A meditation on the global impact of Anglicanism, including the US, where its influences were once strong, but are now diminishing.  Yet, the southern hemisphere continues to show these influences, notwithstanding the diminished influences in the West.

"Wherever Englishmen have gone...tens of millions in England and her colonies; each of these copies is a teacher, and many of them are missionaries; and the book has a strong influence for good on the character of every one who uses it. As it is with many other excellent things which we have and use, so it is with the Prayer Book: for the very reason that we use it and get good from it all the time..."

"So, even in the British Isles, the Gospel was largely preached in Latin, and the Bible was read or recited from versions made into that language. In course of time there was an Anglo-Saxon language, into which some parts of the Bible were put in verse or prose; and then, after the Norman Conquest, our modern English grew to be a real language, and Wycklif and others translated the Bible into it, though they did not, as we should say, publish their translations. But by this time Latin had come to be looked upon as a kind of sacred language, and its use had grown into a custom for religious purposes..."

"The services for the seven hours of the day, which were said only by the priests and monks, who knew Latin, became very complicated and hard to follow, while the amount of Scripture that was read in them became very small, and many stories were introduced which were not edifying or not true; while the most sacred service of the Holy Communion, at which the people were expected to attend, had become for many of them only a ceremony, and was surrounded by superstitions. What was needed in the case of the Bible was simply to translate it and give it to the people in English; but in the case of the services, in order that there might be a Book of Common Prayer, it was necessary not only to put them into English, but also to make them more simple and more true. And this making them more simple and more true could be done..."

Cranmer refused to toss centuries of thought, piety, depth, order, decorum, dignity, biblicality, catholicity, and significance.  Cranmer was not an enthusiast, bent upon re-inventing the wheel, like the enthusiasts in America.

"Archbishop Cranmer, and others who worked with him, knew the importance of all this; they were familiar with the old forms, and they knew how to make them of use for the English Church of their own day; and the Archbishop, besides, had remarkable skill in understanding the meaning of the Latin collects and other prayers and putting it into English words and phrases. The result was that there was almost nothing new in the Prayer Book of 1549. It had the old versicles and canticles and creeds and prayers, the old collects (most of them then already about a thousand years old) with their Epistles and Gospels; it had the Psalms so arranged as to be read through once a month; it had tables of daily lessons from the Bible, much longer than had been read for a great while, because the people were hungry, as was said, for the Word of God.
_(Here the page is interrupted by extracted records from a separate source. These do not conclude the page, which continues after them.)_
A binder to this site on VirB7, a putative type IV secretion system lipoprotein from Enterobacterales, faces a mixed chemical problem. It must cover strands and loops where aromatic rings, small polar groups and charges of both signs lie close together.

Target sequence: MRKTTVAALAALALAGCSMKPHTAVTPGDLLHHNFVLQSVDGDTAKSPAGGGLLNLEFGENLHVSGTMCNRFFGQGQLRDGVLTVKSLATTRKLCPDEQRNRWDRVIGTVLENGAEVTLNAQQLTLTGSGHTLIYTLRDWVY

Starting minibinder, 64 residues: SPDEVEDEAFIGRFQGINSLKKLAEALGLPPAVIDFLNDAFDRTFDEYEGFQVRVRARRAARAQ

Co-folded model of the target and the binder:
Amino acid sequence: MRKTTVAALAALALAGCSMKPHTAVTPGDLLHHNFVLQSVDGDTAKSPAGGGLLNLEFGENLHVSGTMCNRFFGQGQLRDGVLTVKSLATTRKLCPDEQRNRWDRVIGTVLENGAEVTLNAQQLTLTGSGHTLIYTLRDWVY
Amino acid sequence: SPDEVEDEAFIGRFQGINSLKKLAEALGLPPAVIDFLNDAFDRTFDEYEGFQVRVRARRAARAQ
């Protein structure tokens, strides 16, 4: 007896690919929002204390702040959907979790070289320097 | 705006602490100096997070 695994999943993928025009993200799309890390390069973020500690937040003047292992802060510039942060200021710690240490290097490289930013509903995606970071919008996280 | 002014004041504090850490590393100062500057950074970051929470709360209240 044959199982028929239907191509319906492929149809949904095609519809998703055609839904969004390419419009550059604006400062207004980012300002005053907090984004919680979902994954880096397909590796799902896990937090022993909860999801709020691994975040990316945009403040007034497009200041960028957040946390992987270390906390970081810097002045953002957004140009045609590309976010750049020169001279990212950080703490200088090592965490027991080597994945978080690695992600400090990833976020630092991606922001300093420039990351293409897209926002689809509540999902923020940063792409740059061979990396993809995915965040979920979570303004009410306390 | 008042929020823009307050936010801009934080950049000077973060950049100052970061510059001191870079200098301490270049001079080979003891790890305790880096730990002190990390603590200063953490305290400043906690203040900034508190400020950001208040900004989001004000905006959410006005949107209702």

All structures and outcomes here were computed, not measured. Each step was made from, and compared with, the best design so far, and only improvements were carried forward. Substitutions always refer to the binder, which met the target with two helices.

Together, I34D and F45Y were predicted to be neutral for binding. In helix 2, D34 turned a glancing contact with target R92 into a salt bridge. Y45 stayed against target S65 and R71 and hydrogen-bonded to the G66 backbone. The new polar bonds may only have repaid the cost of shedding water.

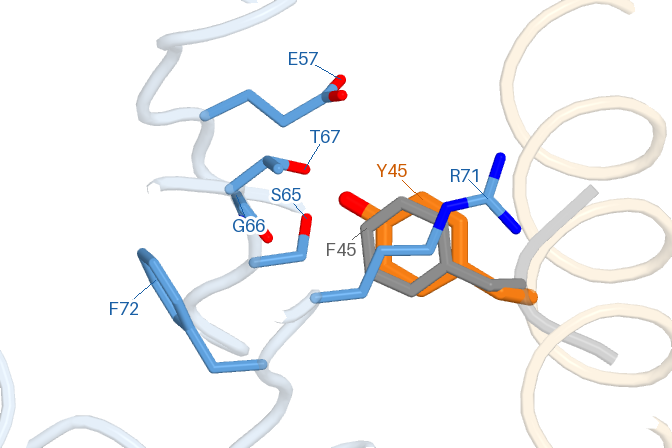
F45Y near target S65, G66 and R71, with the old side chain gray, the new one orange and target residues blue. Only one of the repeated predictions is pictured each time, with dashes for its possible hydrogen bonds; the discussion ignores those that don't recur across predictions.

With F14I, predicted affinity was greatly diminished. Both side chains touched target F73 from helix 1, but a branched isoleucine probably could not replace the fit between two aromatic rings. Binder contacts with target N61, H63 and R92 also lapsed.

And those things were corrected which had been wrong; new things which told of error were left out, and old things which were needed to express the truth were brought back."

Of note, the 1559 BCP was used until the 1662.  Even during the Great Rebellion of the Non-conformists, the 1559--a book for all Protestants--the Book was used.  The 1559 was used in English Cathedrals and parish churches.

"THE Prayer Book has been constantly used in the English Church for all the years since 1549. Twice its use has been forbidden by law: during the reign of Queen Mary, from 1553 to 1558, when cruel means were used against all attempts to reform the Church; and again at the end of the reign of Charles I. and during the Commonwealth, from 1645 to 1660..."

"Based upon services which had behind them fifteen hundred years of Christian thought, translated into deep and rich English with rare taste and delicacy, strengthened by the best products of contemporary learning, and brought into close dependence upon the authority of Holy Scripture, the Book of Common Prayer has slowly but surely won its way into the hearts and minds of Englishmen. It has become their manual of private devotion as well as their book of public worship. The religious and moral life of England for three centuries [and a half] has rested upon the Bible and the Prayer Book, and the national charafter would not be what it is, had either of them been banished from her history."

Imagine this, a return of Archbishop Cranmer, Queen Elizabeth, or Sir Walter Raleigh.  Or, the millions converted, nourished and raised on the BCP through decades.  Imagine Archbishop Cranmer in a modern American Pentecostalist hothouse.

"If Archbishop Cranmer, or Queen Elizabeth, or Sir Walter Raleigh were to come to-day into any English cathedral or parish church, or into any of our churches in the United States, the service would at once be recognized as the same in which the worshipper had often taken part years ago, the only difficulty being in the changes of pronunciation which the lapse of time has brought into the language."